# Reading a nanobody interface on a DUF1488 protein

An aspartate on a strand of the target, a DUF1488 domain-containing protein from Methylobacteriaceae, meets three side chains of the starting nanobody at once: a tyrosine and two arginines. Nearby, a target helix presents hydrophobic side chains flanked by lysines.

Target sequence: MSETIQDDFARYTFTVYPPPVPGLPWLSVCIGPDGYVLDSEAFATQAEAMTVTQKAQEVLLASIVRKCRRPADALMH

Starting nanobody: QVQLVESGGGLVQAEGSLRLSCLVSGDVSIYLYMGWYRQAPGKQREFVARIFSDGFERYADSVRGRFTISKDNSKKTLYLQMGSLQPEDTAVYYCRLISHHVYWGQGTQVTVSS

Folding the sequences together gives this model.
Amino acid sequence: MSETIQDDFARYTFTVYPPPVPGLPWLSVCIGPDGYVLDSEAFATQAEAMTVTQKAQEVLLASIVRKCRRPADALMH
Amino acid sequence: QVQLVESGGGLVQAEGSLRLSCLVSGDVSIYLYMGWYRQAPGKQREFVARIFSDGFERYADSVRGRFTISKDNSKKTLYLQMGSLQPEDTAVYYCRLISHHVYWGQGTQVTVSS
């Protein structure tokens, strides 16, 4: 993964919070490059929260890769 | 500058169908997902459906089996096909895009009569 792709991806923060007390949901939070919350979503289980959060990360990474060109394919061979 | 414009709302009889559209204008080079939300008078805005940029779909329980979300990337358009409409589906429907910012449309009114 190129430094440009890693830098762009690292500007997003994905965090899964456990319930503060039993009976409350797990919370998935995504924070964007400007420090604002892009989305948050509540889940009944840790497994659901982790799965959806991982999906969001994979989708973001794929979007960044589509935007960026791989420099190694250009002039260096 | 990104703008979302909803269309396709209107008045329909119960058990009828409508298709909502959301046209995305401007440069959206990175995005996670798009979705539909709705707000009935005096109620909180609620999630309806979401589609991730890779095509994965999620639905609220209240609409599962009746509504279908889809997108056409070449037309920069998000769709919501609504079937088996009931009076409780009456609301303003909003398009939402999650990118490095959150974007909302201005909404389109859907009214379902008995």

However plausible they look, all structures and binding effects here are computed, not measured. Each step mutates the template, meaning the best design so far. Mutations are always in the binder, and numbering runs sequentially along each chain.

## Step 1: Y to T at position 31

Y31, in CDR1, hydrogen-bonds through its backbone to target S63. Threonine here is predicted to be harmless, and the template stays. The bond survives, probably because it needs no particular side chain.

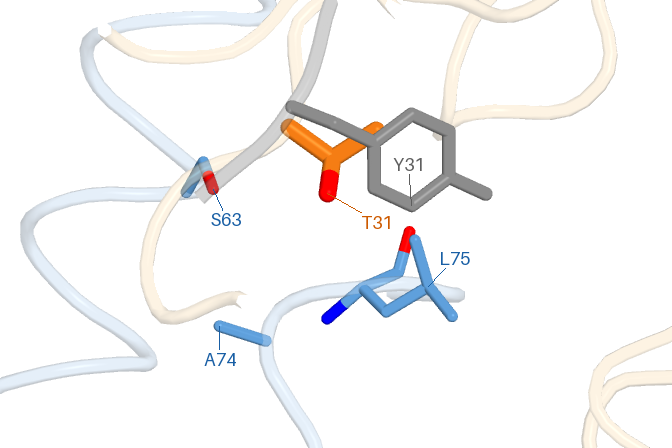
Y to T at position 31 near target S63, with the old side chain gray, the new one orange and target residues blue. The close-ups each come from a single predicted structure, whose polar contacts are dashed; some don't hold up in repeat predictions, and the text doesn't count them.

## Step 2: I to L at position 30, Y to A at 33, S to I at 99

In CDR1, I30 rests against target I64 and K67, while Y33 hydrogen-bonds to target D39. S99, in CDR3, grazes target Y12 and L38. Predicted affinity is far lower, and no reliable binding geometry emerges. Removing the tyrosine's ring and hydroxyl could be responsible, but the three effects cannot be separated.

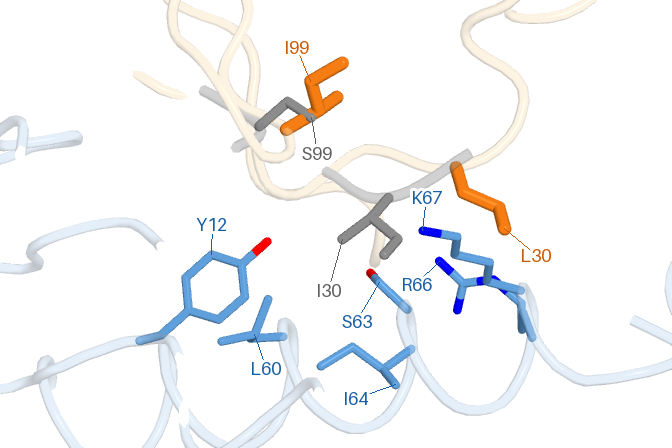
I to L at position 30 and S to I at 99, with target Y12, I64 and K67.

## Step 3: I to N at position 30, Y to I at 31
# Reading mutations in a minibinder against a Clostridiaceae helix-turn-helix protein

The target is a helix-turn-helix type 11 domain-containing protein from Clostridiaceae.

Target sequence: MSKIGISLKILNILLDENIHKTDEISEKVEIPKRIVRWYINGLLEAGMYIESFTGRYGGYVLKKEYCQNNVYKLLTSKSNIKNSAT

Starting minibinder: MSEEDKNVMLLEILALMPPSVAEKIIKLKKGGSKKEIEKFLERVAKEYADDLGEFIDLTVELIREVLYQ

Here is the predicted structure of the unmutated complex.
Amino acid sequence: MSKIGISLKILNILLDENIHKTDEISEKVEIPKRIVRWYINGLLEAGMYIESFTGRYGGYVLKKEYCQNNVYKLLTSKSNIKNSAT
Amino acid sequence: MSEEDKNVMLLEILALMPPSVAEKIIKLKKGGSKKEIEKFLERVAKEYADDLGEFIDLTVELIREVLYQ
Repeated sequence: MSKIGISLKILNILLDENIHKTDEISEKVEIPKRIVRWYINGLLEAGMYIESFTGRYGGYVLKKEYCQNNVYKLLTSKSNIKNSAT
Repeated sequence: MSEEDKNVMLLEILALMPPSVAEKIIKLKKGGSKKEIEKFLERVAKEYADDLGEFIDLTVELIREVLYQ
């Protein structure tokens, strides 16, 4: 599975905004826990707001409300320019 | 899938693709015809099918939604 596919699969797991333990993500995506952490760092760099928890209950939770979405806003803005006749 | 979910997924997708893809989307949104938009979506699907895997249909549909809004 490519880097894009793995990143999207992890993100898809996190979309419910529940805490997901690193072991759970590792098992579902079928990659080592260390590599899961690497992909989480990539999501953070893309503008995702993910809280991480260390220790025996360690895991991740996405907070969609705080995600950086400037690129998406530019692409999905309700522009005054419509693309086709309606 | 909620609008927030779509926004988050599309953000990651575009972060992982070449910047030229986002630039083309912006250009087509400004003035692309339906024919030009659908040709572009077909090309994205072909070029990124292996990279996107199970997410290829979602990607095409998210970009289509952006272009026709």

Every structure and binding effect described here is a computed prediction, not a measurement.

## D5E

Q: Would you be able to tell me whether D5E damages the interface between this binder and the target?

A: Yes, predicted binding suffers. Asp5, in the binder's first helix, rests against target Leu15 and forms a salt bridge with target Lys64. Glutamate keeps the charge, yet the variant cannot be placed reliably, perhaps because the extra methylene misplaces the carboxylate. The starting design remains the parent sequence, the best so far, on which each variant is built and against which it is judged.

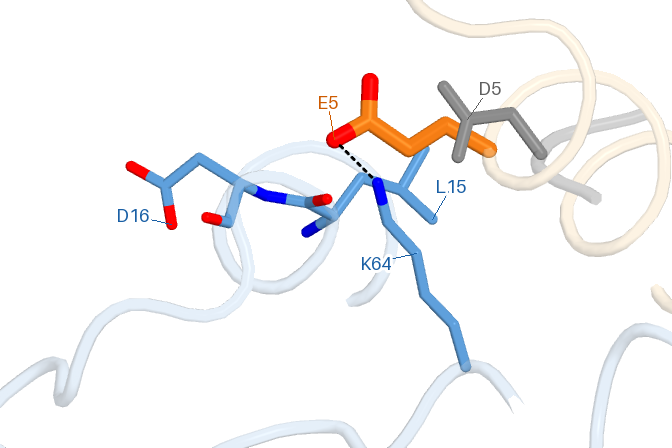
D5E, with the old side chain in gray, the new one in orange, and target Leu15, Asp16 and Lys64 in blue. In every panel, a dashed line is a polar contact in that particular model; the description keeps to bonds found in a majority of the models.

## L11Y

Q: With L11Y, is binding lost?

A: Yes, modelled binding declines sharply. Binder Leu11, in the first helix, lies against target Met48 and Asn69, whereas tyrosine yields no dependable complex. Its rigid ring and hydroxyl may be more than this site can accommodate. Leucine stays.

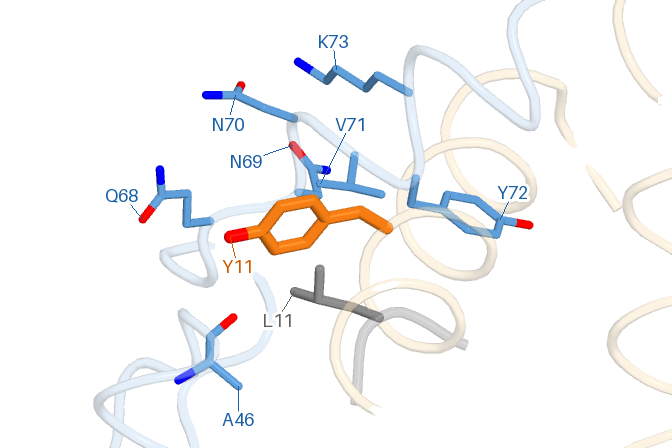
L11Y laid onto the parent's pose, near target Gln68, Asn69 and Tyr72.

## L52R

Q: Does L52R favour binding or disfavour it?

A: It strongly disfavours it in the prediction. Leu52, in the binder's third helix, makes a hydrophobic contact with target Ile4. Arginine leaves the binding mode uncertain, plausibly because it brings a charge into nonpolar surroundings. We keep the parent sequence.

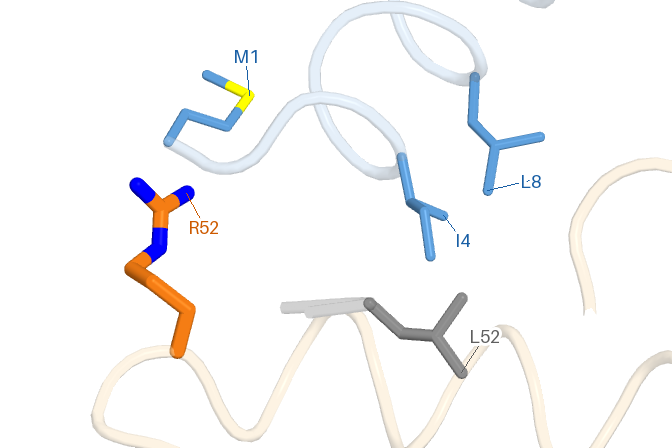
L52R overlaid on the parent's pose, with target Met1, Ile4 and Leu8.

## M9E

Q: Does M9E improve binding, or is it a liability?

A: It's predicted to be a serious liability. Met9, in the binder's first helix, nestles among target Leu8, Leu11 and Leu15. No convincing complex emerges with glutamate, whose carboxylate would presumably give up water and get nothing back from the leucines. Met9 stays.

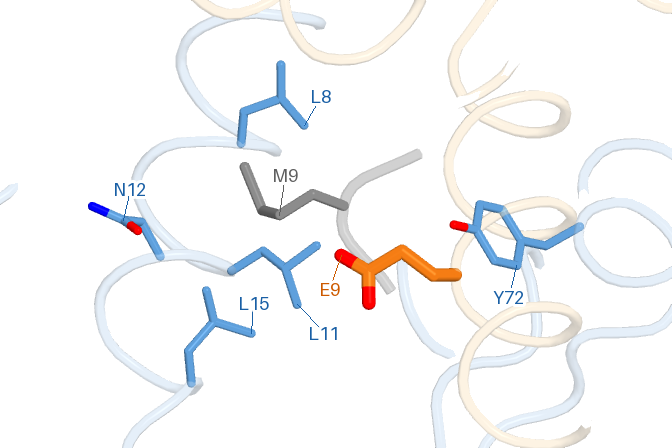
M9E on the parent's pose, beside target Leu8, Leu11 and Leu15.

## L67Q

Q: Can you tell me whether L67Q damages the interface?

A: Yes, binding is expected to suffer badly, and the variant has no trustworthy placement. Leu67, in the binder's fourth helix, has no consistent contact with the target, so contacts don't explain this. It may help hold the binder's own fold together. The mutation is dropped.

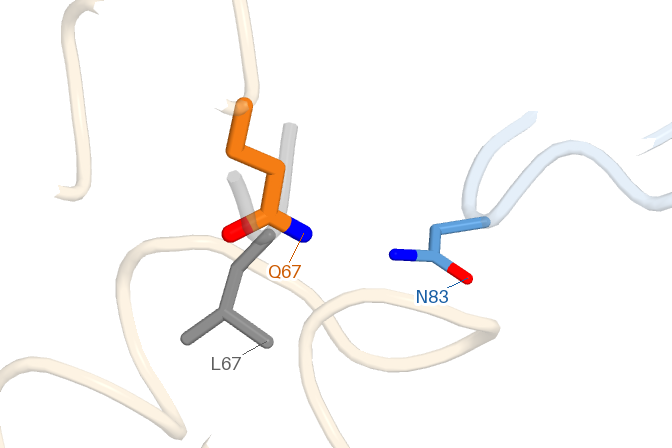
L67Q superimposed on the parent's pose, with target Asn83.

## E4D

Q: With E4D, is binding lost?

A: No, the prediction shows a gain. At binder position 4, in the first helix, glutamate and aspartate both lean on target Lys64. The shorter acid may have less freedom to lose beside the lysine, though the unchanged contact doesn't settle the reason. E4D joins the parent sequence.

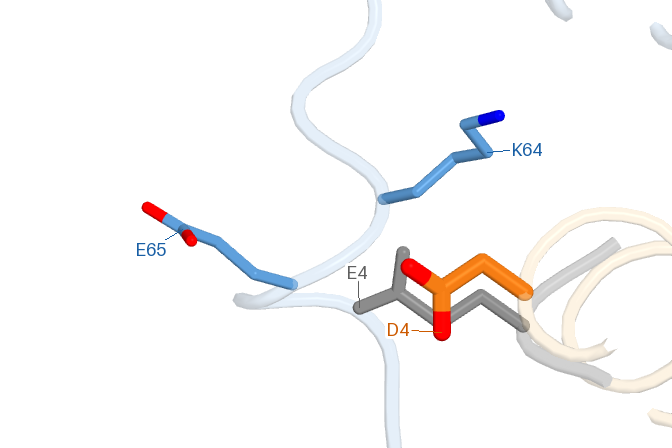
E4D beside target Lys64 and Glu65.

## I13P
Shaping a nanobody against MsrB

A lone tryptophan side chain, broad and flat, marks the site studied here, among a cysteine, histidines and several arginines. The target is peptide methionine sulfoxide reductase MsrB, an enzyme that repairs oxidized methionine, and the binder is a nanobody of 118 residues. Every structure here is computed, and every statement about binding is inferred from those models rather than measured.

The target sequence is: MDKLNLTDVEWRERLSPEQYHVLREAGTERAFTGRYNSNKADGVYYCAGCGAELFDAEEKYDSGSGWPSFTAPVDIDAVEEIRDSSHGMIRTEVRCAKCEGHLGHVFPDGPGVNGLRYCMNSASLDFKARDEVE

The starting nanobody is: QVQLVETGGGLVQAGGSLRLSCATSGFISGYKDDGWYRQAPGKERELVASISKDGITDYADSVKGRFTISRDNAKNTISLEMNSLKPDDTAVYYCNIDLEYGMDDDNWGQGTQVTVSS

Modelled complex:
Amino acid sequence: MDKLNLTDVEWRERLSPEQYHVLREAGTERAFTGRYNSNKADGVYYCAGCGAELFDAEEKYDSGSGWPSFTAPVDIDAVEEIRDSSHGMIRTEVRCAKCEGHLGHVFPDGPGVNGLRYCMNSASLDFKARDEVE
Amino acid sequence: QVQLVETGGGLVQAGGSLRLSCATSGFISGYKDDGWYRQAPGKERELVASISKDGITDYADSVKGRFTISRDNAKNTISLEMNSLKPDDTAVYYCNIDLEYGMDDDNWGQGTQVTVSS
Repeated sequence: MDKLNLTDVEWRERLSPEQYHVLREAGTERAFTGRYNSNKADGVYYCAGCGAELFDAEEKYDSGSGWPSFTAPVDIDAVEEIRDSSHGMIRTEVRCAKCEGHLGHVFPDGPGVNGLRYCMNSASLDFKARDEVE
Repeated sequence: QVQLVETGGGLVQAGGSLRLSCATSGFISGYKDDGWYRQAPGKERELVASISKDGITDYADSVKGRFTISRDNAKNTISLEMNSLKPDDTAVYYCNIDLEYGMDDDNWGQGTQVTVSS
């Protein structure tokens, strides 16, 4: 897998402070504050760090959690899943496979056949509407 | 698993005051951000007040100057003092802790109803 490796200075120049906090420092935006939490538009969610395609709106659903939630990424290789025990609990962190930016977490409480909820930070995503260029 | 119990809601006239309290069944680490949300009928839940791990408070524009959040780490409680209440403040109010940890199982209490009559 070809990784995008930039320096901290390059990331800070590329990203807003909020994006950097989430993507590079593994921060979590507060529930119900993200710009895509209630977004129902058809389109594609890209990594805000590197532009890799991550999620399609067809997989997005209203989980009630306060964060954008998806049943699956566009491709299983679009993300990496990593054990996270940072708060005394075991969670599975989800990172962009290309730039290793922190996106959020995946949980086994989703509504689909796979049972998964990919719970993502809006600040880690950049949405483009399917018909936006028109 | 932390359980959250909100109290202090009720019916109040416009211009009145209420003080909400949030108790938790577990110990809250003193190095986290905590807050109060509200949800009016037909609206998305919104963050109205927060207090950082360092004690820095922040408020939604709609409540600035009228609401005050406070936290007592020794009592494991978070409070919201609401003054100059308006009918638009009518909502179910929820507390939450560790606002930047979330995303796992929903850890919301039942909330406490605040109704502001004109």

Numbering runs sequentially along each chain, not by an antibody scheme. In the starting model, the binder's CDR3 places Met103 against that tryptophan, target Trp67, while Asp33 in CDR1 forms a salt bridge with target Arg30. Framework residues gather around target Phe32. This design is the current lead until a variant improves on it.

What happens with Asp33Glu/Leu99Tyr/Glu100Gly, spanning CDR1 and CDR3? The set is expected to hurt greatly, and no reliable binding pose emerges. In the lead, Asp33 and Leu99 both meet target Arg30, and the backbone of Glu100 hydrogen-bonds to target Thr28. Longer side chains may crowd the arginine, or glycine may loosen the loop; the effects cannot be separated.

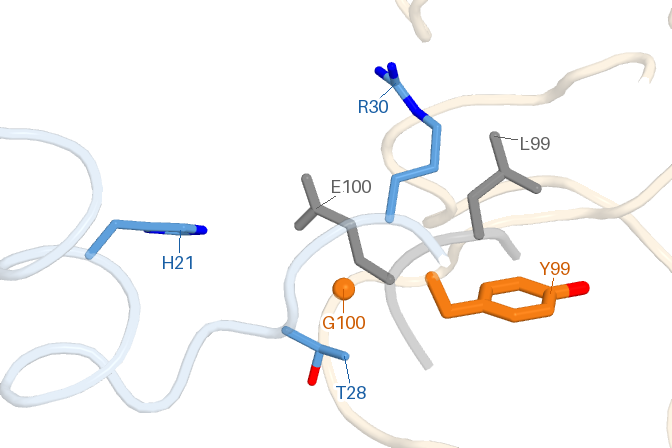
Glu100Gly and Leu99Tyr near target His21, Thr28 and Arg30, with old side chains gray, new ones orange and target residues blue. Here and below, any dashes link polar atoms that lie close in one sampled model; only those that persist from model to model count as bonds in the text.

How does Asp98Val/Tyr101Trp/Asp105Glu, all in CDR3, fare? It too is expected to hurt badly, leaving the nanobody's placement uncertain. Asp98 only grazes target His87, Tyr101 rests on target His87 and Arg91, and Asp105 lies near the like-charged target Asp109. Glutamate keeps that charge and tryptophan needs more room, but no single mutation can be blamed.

→ **Task details**
Among the lines of the listing above, which ones hold "Repeated"? Copy them.

→ **Answer space**
Repeated sequence: MSKIGISLKILNILLDENIHKTDEISEKVEIPKRIVRWYINGLLEAGMYIESFTGRYGGYVLKKEYCQNNVYKLLTSKSNIKNSAT
Repeated sequence: MSEEDKNVMLLEILALMPPSVAEKIIKLKKGGSKKEIEKFLERVAKEYADDLGEFIDLTVELIREVLYQ
Repeated sequence: MDKLNLTDVEWRERLSPEQYHVLREAGTERAFTGRYNSNKADGVYYCAGCGAELFDAEEKYDSGSGWPSFTAPVDIDAVEEIRDSSHGMIRTEVRCAKCEGHLGHVFPDGPGVNGLRYCMNSASLDFKARDEVE
Repeated sequence: QVQLVETGGGLVQAGGSLRLSCATSGFISGYKDDGWYRQAPGKERELVASISKDGITDYADSVKGRFTISRDNAKNTISLEMNSLKPDDTAVYYCNIDLEYGMDDDNWGQGTQVTVSS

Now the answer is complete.